La maîtresse de maison s’est éteinte une nuit, dans une chambre où l’on avait brûlé de l’encens. Le maître a suivi peu après, je n’ai pas vu les derniers instants, car on m’a tenue à l’écart. Je n’ai pas insisté pour le voir non plus. J’ai seulement su, au matin, à la façon dont on marchait dans la maison, au silence trop prononcé. Puis tout s'est accéléré.

Ambresel avait un nom, mais Ambresel avait aussi des obligations. Ensuite, quand il n’y a plus personne pour tenir une maison debout, elle s'effondre. Je me souviens du jour où l’on a retiré l'écusson d'au-dessus de la porte… L'emblème a disparu comme quand on brûle un papier. Puis ils ont commencé à renvoyer les servants un à un,certains sont repartis avec quelques pièces, d'autres rien, avec un regard qui signifiait qu'on devait se débrouiller. Puis je fus appelé aussi, on m'a observé comme un meuble qu'on hésite à jeter, puis on m'a laissé ce que je portais, mes lames, et donné deux pièces avant de me faire un signe de partir sans jamais revenir.

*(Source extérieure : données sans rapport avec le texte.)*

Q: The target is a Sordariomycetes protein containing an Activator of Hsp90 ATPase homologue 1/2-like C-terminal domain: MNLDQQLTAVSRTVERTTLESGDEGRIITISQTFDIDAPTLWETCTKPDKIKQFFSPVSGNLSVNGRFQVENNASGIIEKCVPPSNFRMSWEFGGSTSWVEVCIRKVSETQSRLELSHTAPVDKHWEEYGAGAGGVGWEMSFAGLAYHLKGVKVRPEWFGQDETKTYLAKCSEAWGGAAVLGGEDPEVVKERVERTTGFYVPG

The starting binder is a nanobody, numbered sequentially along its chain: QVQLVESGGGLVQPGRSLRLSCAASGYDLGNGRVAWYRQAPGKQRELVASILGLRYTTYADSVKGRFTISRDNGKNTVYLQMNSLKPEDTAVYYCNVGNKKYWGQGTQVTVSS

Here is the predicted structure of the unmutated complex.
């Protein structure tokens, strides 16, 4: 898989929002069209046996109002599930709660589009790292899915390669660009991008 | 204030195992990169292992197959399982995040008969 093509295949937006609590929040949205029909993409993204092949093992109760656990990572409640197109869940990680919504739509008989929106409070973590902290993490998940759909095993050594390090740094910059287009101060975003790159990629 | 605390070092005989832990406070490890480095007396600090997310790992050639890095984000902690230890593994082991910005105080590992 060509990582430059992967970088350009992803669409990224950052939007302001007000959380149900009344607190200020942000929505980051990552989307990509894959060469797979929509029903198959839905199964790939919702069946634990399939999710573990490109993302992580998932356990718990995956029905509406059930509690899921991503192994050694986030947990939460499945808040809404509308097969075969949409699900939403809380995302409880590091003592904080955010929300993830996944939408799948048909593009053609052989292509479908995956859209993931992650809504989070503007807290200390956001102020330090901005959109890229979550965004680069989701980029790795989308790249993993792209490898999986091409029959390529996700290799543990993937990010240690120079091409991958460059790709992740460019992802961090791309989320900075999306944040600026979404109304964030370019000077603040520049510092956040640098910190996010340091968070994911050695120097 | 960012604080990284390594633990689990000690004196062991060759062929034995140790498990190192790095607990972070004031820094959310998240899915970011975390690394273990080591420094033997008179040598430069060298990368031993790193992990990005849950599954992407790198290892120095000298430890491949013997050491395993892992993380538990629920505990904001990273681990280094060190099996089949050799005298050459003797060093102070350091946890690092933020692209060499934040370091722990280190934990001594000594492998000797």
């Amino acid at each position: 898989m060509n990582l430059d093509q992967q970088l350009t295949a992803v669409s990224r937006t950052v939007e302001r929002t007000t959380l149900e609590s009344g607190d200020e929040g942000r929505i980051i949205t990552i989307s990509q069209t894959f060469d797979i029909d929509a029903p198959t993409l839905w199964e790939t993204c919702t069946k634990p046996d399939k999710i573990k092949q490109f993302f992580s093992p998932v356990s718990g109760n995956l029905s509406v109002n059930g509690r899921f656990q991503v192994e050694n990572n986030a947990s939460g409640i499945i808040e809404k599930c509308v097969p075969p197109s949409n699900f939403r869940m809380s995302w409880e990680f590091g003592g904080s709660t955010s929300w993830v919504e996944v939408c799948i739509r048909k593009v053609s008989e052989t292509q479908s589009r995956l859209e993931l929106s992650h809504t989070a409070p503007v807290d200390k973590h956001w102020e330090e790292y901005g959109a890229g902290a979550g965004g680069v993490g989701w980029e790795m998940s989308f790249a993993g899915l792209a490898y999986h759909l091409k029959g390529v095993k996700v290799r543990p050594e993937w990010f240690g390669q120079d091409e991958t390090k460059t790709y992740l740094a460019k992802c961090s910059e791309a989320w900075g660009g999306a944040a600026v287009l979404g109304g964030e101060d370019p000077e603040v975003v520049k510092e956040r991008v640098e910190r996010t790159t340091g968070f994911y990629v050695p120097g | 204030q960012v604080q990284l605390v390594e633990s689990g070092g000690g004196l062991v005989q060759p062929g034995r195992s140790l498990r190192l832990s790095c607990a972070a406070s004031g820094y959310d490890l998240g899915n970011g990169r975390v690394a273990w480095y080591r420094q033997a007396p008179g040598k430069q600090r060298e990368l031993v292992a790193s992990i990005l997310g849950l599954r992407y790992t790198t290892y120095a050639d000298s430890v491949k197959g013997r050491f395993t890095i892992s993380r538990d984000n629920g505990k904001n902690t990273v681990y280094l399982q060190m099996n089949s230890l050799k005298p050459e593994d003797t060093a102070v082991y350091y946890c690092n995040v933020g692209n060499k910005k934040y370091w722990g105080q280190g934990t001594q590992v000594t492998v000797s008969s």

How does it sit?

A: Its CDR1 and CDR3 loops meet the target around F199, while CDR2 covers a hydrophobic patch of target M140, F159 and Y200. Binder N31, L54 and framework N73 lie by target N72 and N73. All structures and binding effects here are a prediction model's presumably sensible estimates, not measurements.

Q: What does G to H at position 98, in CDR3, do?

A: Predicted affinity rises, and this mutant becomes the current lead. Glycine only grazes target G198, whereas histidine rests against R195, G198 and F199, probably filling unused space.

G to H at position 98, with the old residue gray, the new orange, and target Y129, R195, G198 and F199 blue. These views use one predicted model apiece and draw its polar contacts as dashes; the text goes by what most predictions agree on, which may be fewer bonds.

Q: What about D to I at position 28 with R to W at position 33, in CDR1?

Ambresel n’existait plus et voici comment je me suis retrouvée dehors, à Sylrentheys. La liberté n’a pas eu le goût que j'imaginais. C'était vide, plus d'ordre, plus de faits, ceci fait cela. je ne sais pas choisir, juste exécuter. Je me suis trompée et j’ai appris à force d’essais et d’erreurs. J’ai payé trop cher sur un marché parce que je voulais seulement que la discussion cesse. J’ai trébuché sur des marches comme si la ville tenait à me rappeler que je n’étais pas fait pour l’improvisation et j’ai dormi dans des endroits médiocres simplement parce que je n’avais jamais eu à décider du reste.

Aujourd’hui, je vis encore à Sylrentheys. Je n’ai pas quitté la ville lorsque la Maison d’Ambresel s’est dissoute. Je vis dans une chambre modeste par des âmes charitables qui ont assisté à mes concerts. Mes journées sont calmes en apparence. Je me lève tôt, par habitude, je m'entraine toujours avec mes épées seule et loin des regards dans les ruines que personne n'ose visiter et je possède encore ma flûte, la musique m'accompagne toujours, j'en joue pour moi maintenant ou pour gagner quelques pièces quand les journées sont difficiles, je garde l'entrainement et la musique par habitude. La négligence fait perdre ce qu'on a appris et je m'y refuse.

Histoire

Je garde les valeurs de la lumière, j’assiste parfois aux rituels et aux messes par exigence personnelle. Je prie doucement sans grand geste la plupart du temps, je vis sans rôle imposé présentement, mais je suis constamment dans l'attente d'une consigne qui ne viendra pas. Je veux apprendre, pas qu'à survivre, réellement apprendre et pas me maintenir au même niveau.

La magie m’attire pour cette raison précise, elle ne me vient pas naturellement. Elle me résiste, elle exige des méthodes, j’observe ceux qui la pratiquent. Je pose occasionnellement trop de questions à ceux qui la manient. Je ne souhaite pas devenir une experte en ce domaine, mais je veux juste la comprendre et la ressentir et pour l’instant, cela me suffit pour avancer.